+++ GIVEN INFORMATION

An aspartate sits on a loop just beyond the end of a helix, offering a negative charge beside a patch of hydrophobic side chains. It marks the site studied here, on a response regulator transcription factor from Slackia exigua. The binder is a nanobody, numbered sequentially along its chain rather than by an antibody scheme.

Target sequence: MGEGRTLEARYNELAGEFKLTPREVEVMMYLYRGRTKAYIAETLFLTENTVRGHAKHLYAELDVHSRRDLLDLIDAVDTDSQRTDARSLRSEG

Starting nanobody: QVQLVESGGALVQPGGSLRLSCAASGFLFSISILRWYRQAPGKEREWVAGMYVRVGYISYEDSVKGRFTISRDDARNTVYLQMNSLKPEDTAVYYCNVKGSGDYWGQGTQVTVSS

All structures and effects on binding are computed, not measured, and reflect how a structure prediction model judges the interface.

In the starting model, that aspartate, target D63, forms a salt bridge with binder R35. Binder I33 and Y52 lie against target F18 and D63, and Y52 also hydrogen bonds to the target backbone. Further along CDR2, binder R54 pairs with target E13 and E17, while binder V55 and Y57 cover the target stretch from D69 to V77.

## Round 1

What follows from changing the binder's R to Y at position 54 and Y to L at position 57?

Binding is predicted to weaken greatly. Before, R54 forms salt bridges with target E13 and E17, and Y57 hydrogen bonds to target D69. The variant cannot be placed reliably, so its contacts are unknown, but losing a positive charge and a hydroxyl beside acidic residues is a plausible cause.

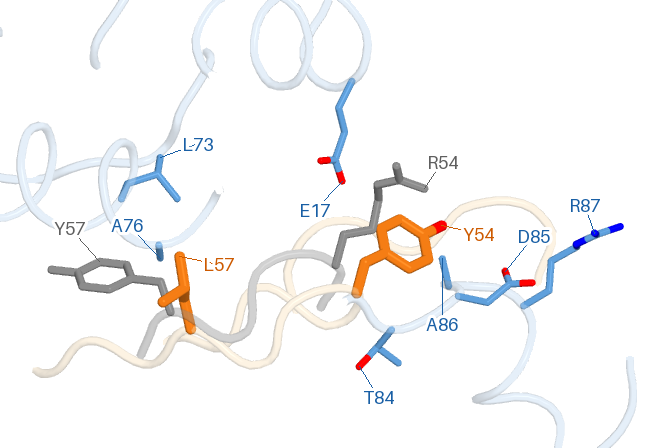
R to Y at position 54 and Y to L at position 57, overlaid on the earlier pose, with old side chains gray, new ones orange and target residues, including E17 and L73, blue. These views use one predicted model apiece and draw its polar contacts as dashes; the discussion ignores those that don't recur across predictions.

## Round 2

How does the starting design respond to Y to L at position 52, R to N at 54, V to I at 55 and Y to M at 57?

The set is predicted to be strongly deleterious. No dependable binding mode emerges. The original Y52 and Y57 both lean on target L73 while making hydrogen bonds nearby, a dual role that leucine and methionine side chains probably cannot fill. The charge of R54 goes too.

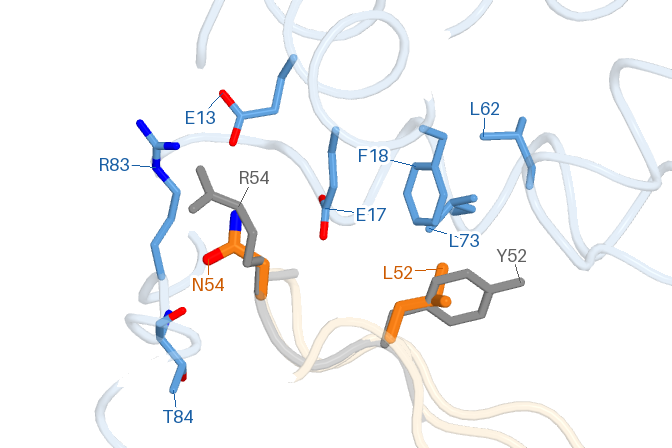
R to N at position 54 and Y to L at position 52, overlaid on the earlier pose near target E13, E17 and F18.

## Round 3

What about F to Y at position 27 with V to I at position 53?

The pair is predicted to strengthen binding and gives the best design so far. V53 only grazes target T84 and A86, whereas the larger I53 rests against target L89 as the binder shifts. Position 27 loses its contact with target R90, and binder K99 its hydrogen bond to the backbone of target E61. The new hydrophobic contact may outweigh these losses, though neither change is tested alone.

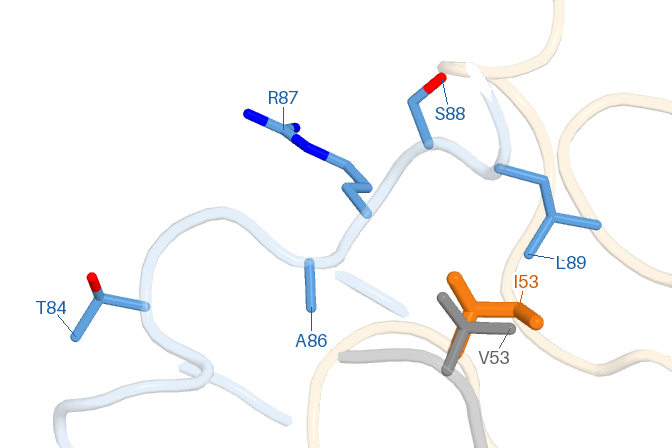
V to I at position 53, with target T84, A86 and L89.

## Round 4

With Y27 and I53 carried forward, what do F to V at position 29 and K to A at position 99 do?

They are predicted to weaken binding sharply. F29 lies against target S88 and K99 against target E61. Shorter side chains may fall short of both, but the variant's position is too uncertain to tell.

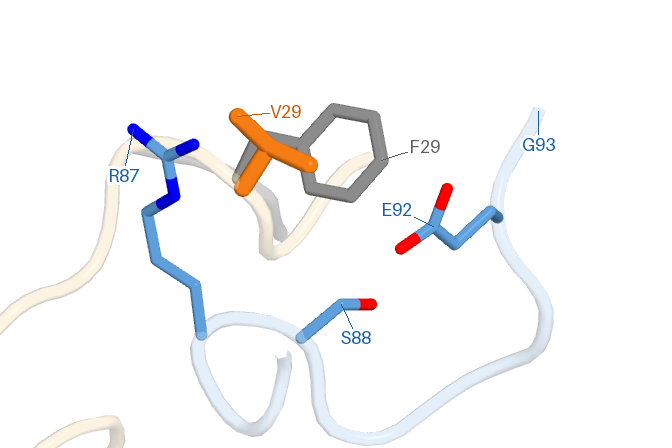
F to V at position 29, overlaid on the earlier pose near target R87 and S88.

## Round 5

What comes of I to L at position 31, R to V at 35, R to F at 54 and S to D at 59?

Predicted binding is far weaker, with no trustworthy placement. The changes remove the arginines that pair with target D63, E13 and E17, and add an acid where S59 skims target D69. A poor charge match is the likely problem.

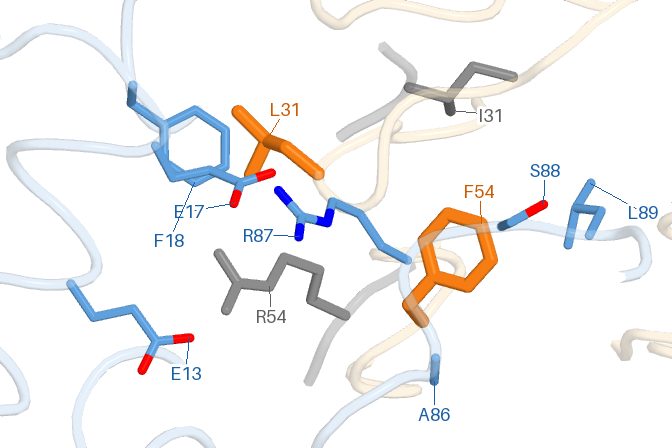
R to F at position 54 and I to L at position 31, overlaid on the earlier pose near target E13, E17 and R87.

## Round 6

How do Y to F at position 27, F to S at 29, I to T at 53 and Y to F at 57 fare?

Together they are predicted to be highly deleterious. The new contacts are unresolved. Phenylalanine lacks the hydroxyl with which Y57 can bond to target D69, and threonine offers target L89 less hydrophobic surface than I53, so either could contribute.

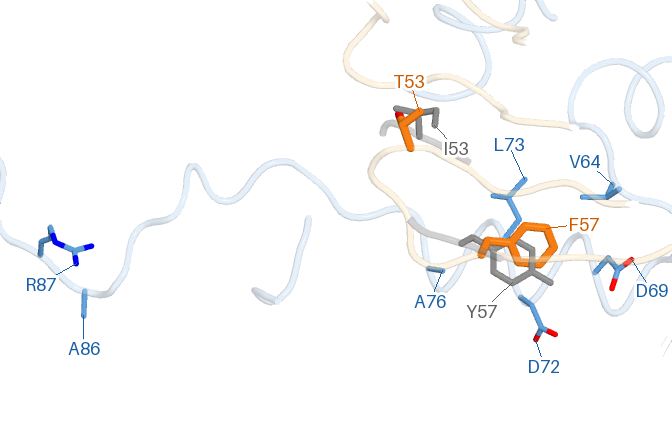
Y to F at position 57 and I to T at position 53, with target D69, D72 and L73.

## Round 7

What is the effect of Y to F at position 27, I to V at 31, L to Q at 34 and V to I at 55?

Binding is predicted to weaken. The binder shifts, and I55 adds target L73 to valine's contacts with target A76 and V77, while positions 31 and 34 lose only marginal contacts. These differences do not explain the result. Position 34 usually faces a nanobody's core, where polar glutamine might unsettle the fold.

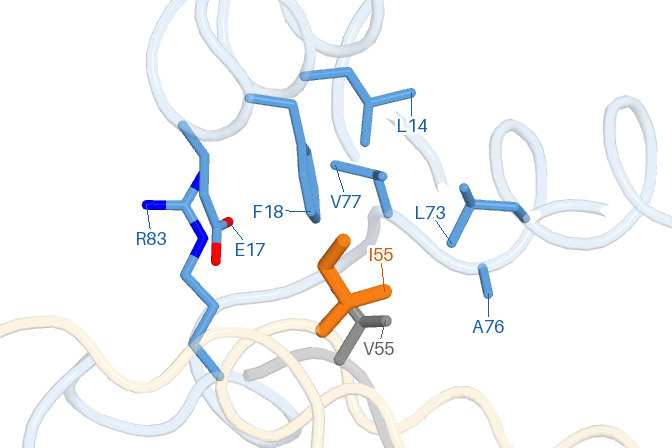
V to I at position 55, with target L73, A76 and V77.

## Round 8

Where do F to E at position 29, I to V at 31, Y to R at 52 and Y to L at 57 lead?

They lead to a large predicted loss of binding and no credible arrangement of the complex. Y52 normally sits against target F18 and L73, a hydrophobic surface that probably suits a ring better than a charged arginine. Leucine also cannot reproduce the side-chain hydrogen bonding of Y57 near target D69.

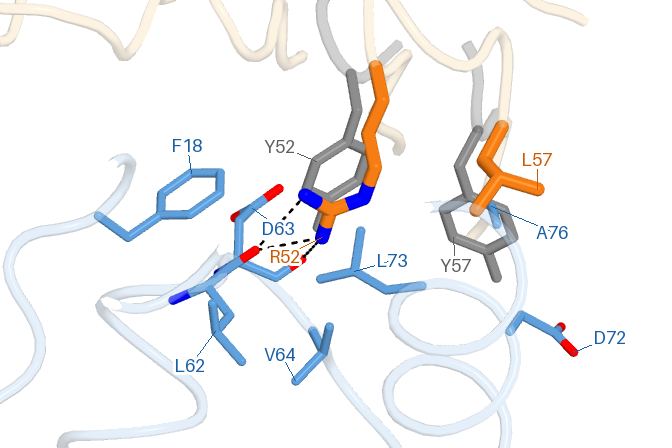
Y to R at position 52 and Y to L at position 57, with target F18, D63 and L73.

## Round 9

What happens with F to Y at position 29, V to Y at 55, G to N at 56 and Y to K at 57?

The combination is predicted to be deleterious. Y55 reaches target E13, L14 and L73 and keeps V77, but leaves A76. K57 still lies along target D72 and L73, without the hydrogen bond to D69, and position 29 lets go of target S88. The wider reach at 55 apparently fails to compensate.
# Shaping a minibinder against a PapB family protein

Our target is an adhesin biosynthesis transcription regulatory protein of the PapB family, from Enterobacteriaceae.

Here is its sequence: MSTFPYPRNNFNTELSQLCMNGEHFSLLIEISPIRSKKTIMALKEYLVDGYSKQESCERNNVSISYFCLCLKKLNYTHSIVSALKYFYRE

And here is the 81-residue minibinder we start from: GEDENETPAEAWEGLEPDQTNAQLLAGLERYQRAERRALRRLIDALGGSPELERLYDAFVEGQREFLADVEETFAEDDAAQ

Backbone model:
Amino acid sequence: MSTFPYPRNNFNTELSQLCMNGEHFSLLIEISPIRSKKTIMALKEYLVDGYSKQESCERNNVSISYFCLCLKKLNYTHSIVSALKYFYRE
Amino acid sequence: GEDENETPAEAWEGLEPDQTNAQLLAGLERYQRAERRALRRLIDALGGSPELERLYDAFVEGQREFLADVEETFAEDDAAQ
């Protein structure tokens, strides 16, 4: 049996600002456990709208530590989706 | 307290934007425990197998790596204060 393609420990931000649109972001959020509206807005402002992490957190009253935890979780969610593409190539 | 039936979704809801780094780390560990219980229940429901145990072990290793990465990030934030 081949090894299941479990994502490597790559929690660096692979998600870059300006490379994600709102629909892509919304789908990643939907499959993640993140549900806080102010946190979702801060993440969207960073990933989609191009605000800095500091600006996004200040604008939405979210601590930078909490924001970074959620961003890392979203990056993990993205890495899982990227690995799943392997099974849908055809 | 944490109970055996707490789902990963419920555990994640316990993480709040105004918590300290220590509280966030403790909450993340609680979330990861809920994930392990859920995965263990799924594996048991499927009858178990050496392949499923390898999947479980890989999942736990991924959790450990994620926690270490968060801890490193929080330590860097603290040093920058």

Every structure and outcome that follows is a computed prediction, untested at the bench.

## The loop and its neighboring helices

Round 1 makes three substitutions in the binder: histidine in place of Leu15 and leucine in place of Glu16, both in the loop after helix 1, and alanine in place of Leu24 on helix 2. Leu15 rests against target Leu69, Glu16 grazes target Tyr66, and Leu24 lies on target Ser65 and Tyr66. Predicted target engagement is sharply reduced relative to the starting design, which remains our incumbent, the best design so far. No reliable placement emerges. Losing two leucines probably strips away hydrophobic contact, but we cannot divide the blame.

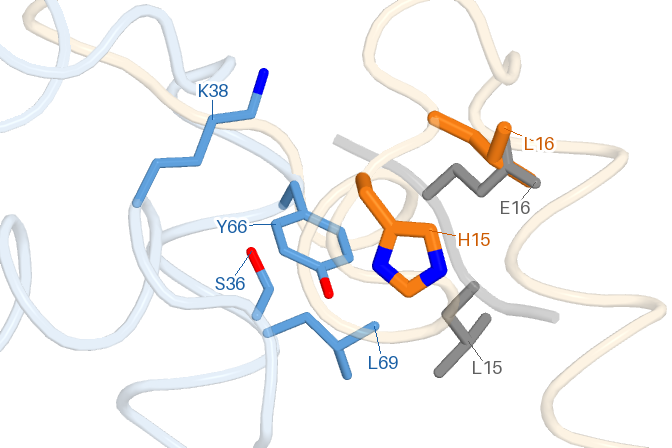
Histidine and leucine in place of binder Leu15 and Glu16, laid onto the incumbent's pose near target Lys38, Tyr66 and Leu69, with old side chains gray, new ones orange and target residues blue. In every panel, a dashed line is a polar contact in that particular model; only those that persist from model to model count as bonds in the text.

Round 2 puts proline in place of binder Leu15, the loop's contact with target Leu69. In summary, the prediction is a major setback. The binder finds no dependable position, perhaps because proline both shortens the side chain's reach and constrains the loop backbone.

++++++

## TASK TO COMPLETE
Go through the lines above. Select every one that has the string "PapB".

## TASK ANSWER
# Shaping a minibinder against a PapB family protein
Our target is an adhesin biosynthesis transcription regulatory protein of the PapB family, from Enterobacteriaceae.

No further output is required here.